P117: Analysis of mechanosensitive channels of Corynebacterium glutamicum expressed in Bacillus subtilis

 Corynebacterium glutamicum is used worldwide for the industrial fermentative production of glutamate. However, the mechanism of glutamate secretion remains unclear. It was recently reported that mutation of NCgl1221 resulted in glutamate secretion without induction, and disruption of this gene essentially inhibited glutamate secretion. NCgl1221 encodes a homolog of the small-conductance mechanosensitive channel (MscS). In this study, we analyzed the functions of this protein by using Bacillus subtilis, which expressed the msc genes of C. glutamicum.

 B. subtilis possesses 4 genes that encode mechanosensitive channel homologs. It was reported that cellular survival during osmotic downshock was decreased by disruption of mscL and ykuT. C. glutamicum possesses 2 genes (mscL, mscS) that encode mechanosensitive channel homologs. Therefore, mscL and ykuT double-disruptant strain of B. subtilis was constructed; further, C. glutamicum genes (mscL or mscS) were expressed under the control of xylose promoter.

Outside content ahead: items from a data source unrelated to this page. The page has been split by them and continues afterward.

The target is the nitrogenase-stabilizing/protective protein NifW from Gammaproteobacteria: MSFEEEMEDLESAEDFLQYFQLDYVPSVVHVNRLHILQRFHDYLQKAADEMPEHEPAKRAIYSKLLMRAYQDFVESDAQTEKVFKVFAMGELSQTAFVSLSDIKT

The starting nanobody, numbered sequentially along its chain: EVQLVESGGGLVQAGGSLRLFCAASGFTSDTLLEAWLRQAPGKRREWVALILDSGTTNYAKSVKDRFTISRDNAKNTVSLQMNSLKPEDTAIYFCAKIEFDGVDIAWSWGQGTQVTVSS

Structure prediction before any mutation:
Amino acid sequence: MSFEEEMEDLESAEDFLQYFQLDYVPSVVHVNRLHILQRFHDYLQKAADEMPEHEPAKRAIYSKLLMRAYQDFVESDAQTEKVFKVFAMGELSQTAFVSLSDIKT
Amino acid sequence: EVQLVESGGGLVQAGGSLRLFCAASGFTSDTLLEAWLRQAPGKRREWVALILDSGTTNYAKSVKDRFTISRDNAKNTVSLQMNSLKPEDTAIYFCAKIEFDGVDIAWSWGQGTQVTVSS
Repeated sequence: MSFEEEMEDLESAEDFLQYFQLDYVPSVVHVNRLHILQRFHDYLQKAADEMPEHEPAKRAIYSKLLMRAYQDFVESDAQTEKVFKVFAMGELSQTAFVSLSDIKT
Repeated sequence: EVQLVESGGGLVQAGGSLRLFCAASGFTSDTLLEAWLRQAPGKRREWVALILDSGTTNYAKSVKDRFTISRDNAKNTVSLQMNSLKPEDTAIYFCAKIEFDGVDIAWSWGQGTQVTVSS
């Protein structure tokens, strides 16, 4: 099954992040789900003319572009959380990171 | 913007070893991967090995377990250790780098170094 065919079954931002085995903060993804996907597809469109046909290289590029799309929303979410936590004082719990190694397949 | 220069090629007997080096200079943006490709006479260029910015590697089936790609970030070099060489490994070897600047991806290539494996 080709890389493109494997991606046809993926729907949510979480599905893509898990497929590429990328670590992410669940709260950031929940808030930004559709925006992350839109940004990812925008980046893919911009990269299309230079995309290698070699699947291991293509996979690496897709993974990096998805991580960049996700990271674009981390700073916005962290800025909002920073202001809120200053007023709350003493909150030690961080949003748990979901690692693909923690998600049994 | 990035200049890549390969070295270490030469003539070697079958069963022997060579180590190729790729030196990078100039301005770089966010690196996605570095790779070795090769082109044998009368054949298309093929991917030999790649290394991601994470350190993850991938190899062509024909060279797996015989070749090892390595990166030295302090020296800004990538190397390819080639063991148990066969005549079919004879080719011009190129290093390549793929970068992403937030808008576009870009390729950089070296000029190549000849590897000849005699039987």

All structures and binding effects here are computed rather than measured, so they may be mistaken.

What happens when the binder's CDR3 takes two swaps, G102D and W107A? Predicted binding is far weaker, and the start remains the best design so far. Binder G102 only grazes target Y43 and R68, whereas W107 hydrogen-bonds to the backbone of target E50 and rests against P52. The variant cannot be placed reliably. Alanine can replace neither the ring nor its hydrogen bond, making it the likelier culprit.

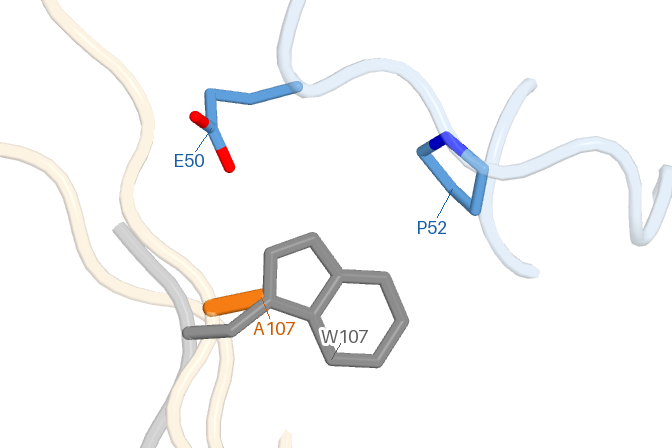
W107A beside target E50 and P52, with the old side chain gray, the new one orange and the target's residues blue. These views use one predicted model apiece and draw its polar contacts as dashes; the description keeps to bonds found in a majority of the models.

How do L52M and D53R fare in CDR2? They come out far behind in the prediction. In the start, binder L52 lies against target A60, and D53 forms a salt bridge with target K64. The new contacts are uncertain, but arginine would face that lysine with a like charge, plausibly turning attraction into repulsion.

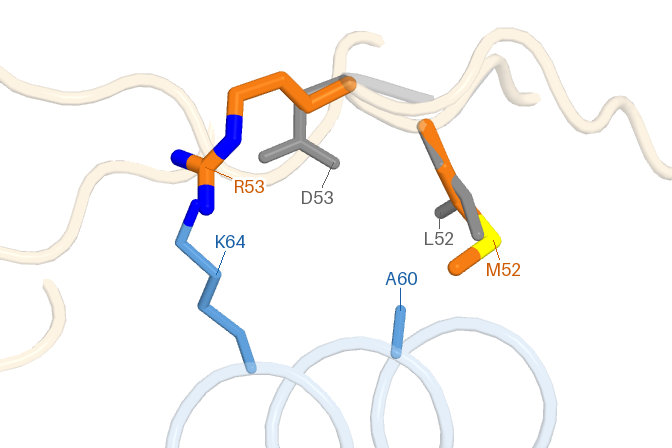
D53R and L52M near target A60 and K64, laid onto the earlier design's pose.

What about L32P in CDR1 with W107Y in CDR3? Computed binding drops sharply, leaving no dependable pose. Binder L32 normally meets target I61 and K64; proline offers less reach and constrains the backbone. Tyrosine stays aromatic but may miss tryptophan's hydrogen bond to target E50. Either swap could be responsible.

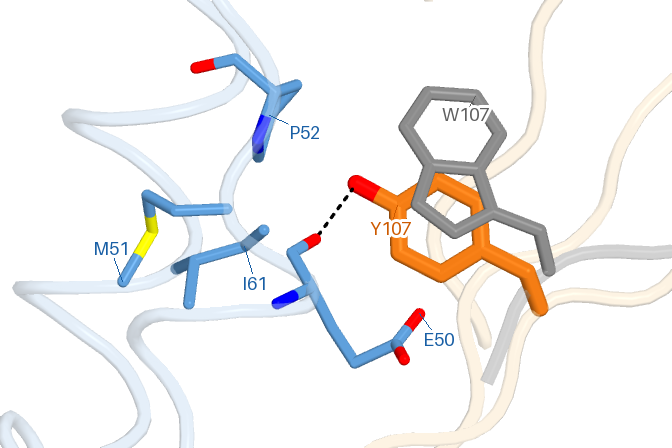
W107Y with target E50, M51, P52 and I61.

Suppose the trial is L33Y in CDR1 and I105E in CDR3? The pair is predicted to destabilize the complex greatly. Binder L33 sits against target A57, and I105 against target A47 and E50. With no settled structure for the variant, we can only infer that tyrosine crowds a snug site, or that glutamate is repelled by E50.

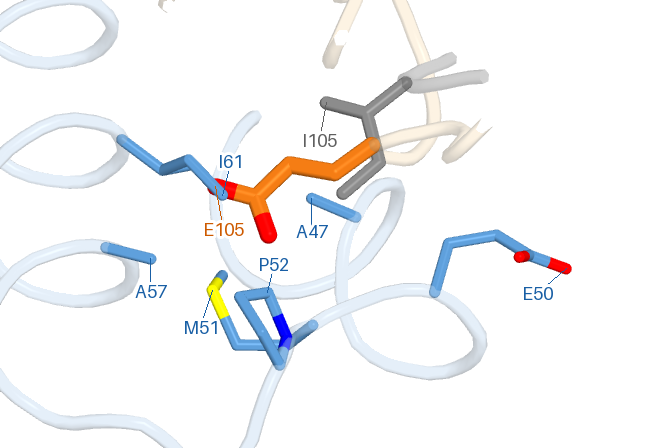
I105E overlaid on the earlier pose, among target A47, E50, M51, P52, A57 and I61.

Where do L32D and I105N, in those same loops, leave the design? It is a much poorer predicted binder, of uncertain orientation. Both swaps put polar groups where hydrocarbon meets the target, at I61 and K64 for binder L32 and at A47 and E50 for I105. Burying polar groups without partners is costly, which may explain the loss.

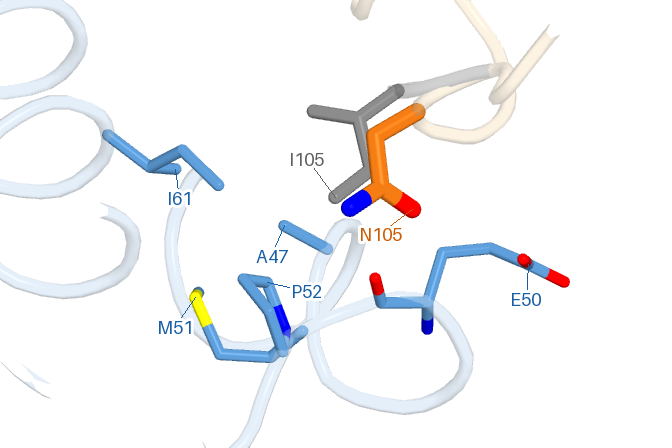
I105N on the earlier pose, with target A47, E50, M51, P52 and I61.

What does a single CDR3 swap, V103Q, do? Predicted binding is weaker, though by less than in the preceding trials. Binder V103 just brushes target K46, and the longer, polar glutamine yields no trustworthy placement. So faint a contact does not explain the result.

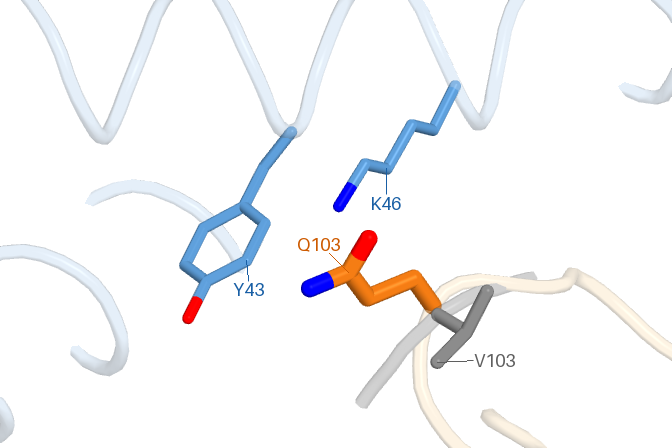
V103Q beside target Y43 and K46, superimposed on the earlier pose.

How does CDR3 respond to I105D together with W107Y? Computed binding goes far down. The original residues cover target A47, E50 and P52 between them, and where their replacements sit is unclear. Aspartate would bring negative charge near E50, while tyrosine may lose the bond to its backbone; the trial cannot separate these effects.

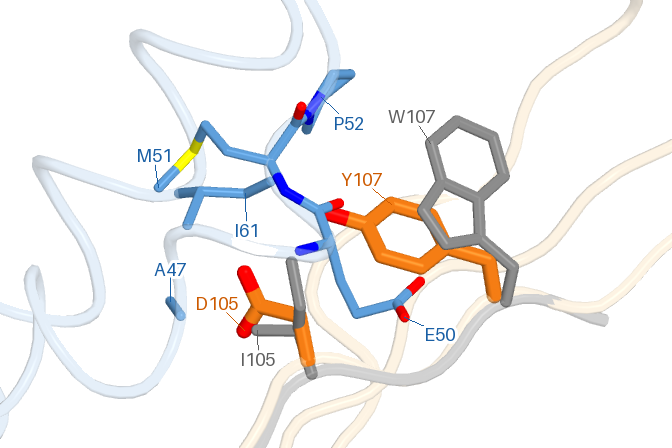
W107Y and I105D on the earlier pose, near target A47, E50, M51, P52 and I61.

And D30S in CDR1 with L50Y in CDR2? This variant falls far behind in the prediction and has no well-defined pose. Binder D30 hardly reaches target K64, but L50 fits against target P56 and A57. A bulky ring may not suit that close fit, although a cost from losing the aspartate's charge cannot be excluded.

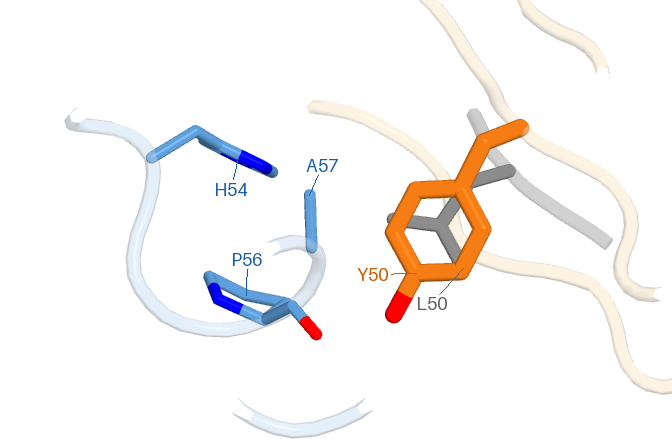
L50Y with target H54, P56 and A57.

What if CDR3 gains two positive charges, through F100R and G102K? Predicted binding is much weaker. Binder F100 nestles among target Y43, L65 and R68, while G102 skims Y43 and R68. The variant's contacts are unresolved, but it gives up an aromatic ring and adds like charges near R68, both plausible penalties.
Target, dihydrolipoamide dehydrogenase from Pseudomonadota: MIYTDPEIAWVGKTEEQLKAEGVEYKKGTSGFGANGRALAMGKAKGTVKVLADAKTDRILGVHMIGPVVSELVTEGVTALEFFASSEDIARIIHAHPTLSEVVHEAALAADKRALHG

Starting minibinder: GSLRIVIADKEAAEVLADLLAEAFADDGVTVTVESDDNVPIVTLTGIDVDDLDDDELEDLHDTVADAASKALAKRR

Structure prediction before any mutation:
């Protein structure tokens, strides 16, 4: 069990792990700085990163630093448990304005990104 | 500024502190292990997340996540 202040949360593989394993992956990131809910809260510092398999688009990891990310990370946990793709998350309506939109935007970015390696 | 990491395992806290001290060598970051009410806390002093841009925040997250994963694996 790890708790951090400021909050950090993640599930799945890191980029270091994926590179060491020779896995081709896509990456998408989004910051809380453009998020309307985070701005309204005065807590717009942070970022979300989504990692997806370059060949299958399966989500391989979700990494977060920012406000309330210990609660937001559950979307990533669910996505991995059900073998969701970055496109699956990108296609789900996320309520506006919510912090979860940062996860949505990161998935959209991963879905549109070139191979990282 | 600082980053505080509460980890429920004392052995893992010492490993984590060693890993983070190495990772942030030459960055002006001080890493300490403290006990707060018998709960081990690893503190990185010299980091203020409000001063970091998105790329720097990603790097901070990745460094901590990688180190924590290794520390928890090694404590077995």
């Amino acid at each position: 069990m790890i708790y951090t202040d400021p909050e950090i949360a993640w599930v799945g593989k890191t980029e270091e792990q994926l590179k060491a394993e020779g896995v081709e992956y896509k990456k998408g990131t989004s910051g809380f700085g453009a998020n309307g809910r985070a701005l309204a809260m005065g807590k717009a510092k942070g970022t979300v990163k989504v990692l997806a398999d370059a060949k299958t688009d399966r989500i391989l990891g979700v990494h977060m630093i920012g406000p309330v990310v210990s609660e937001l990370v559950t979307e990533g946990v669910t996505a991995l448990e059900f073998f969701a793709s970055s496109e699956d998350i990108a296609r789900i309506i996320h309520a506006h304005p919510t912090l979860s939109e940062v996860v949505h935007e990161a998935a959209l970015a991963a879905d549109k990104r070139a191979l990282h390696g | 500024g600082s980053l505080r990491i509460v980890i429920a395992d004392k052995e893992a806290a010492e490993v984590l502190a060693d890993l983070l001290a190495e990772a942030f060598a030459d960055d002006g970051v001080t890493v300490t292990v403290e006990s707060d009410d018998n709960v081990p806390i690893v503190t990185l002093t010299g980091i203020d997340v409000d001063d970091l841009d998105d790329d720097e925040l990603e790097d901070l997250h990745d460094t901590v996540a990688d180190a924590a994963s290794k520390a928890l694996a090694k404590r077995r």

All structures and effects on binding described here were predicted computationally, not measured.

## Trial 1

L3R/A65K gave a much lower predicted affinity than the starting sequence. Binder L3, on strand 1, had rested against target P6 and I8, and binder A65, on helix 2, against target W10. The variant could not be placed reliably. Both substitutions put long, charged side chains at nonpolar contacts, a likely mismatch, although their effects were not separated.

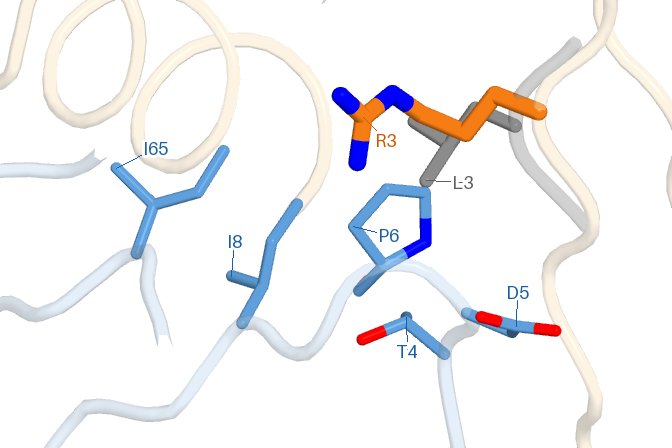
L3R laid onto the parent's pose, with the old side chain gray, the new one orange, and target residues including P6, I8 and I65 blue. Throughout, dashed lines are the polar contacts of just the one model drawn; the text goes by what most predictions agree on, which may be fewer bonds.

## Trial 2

 Cell survival rate upon osmotic downshock of the mscL and ykuT double-disruptant strain of B. subtilis expressing the mscL or mscS gene of C. glutamicum was increased as compared to that of the double-disruptant of B. subtilis. Moreover, the level of intracellular glutamate, which was taken up under hyperosmotic conditions, of these strains was decreased after osmotic downshock, as compared to that of the double-disruptant of B. subtilis. Further, the mechanosensitive channel activities of these proteins were investigated using the patch-clamp method.

 Our data suggest that the mscL and mscS of C. glutamicum encode mechanosensitive channels, and that these channels are involved in glutamate secretion.